Le gouvernement italien a annoncé, mardi 17 mars, qu'il entendait nationaliser la compagnie aérienne Alitalia, en grande difficulté depuis des années, dans le cadre de mesures économiques d'urgence prises face à la pandémie de Covid-19.
Le Conseil des ministres italien « prévoit la constitution d'une nouvelle société entièrement contrôlée par le ministère de l'Économie et des Finances, ou contrôlée par une société à participation publique majoritaire, même indirecte », précise un communiqué. Le gouvernement ne précise pas les délais ou d'autres modalités plus concrètes de ce projet de nationalisation d'Alitalia.
Selon des médias, Rome a prévu une enveloppe globale de 600 millions d'euros pour l'ensemble du secteur aérien national, dans lequel Alitalia représente la part du lion.

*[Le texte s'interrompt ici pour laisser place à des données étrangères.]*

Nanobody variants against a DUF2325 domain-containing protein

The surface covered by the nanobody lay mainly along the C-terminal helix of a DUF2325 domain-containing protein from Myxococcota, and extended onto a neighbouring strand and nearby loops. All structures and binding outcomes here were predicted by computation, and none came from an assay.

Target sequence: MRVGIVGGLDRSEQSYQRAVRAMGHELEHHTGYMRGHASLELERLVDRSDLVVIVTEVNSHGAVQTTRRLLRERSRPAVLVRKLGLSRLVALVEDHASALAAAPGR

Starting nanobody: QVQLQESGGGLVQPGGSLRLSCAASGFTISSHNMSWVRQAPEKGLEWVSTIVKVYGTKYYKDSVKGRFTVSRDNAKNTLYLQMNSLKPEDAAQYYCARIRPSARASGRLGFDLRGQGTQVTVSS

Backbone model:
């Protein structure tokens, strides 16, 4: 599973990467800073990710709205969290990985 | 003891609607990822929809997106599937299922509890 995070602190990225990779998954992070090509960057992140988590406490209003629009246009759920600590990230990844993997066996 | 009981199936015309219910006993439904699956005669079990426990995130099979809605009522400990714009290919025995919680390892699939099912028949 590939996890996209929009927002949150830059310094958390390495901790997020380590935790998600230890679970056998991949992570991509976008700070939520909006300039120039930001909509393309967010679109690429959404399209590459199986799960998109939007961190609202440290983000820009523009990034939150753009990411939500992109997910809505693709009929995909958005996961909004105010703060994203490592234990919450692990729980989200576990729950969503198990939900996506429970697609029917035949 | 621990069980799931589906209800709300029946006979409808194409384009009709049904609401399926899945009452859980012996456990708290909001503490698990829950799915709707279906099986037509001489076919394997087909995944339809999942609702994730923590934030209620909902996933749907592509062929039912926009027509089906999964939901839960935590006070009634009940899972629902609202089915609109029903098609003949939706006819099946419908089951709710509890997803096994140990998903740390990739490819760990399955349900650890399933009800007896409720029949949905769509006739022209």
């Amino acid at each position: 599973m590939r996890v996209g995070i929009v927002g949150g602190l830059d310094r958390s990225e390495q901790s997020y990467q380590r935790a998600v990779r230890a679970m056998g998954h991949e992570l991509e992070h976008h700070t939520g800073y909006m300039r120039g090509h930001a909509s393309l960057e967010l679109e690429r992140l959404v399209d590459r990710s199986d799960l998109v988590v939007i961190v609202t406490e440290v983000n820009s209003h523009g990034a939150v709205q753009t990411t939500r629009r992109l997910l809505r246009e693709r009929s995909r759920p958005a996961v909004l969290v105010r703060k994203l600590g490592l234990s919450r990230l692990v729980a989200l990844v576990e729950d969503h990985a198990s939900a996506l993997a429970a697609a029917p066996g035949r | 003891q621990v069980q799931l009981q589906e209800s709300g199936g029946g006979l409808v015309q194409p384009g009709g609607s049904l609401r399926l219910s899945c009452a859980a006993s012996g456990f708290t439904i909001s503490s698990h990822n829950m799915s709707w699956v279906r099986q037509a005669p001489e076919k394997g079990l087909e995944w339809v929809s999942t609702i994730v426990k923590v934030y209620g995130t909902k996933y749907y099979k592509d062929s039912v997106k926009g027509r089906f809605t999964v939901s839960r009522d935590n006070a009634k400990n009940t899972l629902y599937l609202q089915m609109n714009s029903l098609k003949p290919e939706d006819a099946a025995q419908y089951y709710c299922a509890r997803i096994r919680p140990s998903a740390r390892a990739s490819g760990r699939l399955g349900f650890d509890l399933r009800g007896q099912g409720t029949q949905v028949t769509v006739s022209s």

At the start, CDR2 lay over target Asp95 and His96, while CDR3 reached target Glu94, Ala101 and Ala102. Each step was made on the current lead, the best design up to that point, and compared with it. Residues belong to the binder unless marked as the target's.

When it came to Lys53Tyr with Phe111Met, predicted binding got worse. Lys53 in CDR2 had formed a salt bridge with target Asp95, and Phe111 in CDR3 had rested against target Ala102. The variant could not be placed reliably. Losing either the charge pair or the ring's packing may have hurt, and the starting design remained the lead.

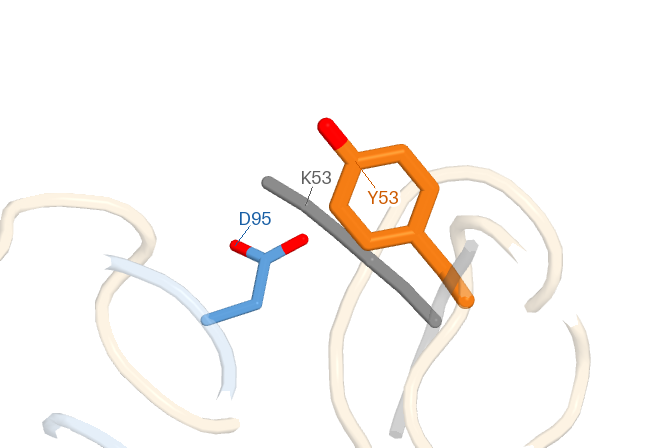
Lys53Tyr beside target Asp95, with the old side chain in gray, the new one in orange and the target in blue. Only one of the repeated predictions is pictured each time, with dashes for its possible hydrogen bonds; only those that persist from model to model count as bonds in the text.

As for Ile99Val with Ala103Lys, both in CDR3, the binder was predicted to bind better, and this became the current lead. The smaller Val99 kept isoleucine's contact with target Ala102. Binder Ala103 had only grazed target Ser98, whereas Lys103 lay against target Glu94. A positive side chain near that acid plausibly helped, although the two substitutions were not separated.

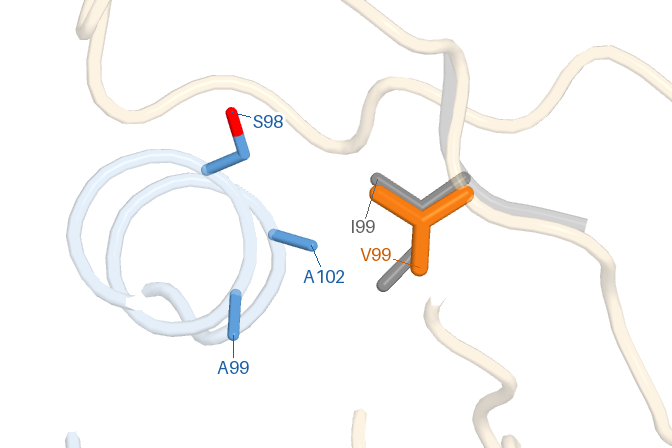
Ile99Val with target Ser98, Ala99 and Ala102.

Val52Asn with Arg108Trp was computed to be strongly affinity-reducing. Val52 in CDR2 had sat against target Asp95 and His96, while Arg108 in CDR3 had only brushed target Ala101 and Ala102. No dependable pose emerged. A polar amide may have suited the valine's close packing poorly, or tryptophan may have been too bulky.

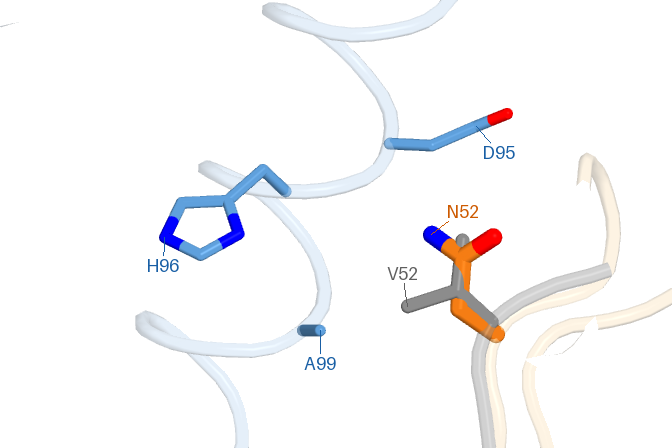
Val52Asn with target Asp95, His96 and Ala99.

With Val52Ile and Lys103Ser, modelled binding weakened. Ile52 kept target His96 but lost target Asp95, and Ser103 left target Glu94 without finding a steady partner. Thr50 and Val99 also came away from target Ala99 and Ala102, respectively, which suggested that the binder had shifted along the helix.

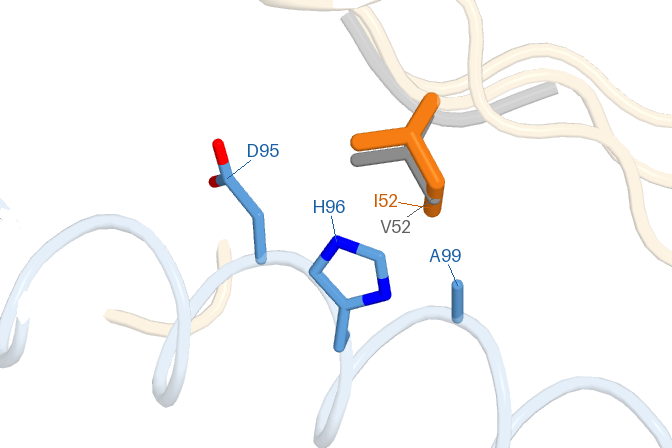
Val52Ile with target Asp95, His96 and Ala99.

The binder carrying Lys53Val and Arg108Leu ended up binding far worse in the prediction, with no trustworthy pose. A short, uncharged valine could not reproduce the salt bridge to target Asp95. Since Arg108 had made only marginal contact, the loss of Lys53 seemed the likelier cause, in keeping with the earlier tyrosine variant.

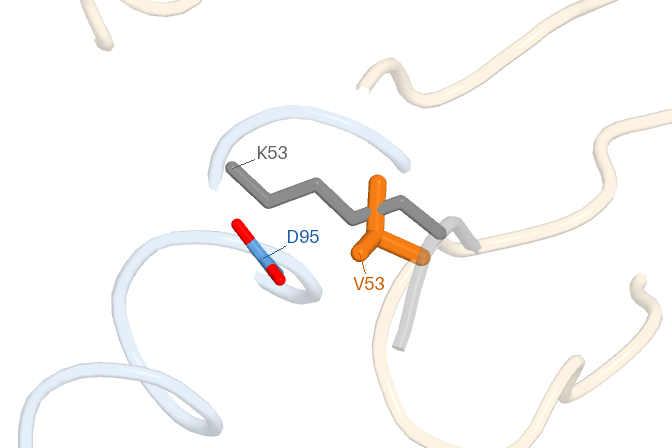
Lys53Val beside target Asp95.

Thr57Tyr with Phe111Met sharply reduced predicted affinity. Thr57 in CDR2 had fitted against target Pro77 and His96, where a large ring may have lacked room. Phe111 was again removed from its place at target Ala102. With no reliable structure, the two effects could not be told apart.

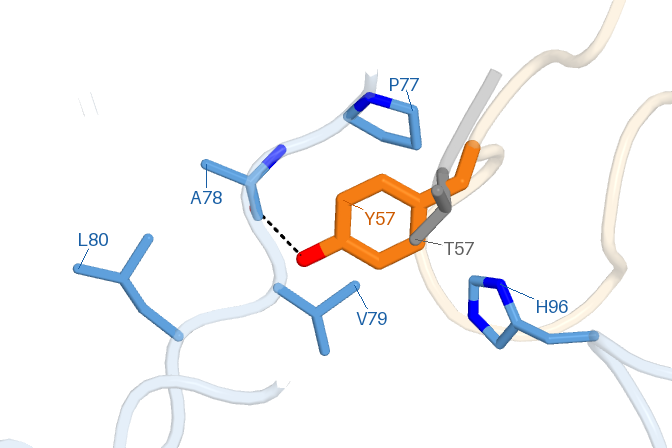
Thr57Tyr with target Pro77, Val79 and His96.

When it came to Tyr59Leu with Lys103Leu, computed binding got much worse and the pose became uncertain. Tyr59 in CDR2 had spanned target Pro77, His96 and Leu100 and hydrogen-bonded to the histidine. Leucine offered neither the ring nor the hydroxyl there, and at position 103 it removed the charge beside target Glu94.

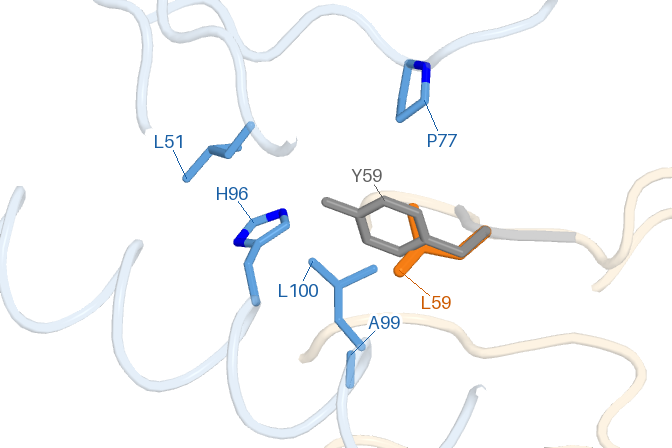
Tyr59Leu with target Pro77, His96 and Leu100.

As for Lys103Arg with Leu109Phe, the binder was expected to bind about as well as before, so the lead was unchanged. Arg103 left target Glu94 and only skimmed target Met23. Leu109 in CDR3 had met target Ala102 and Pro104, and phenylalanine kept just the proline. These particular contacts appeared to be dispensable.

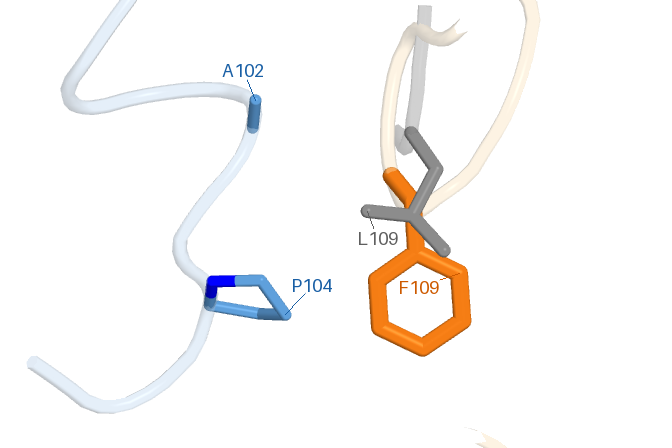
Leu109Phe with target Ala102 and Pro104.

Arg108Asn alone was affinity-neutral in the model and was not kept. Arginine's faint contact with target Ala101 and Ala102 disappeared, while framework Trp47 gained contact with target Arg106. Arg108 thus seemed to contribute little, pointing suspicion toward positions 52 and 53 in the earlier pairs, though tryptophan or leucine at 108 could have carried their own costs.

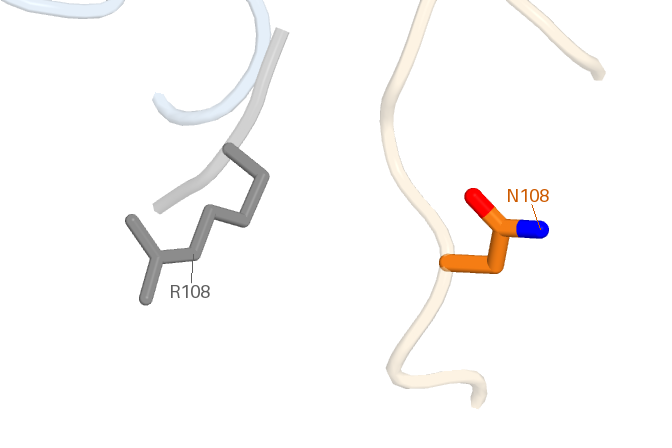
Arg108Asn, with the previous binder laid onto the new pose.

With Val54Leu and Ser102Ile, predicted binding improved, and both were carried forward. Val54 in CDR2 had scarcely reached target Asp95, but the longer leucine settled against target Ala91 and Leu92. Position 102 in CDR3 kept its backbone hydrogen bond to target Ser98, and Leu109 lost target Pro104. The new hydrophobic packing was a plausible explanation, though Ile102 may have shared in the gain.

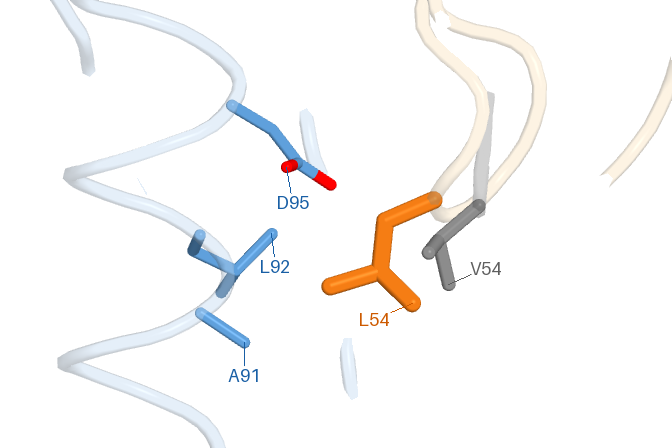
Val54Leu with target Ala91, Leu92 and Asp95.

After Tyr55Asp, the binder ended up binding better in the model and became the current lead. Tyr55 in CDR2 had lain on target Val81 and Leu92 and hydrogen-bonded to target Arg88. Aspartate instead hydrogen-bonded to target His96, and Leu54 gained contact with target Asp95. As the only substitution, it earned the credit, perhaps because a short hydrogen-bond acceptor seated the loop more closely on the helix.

Alitalia accumule les pertes depuis des années et a dû être placée sous tutelle de l'administration en 2017. Rome cherche depuis un ou des repreneurs, sans succès.
Alitalia, confrontée à la concurrence extrêmement vive des compagnies à bas coût, ne peut pas non plus vraiment rivaliser avec les autres compagnies traditionnelles. Elle perd environ 300 millions d'euros par an. L'ancienne compagnie nationale a ainsi transporté seulement 22 millions de passagers en 2018, contre 91 millions pour Easyjet, 142 millions pour Ryanair et quelque 180 pour Lufthansa et Delta Airlines. En Italie, sa part de marché plafonne à 14%, loin derrière les 25% de Ryanair.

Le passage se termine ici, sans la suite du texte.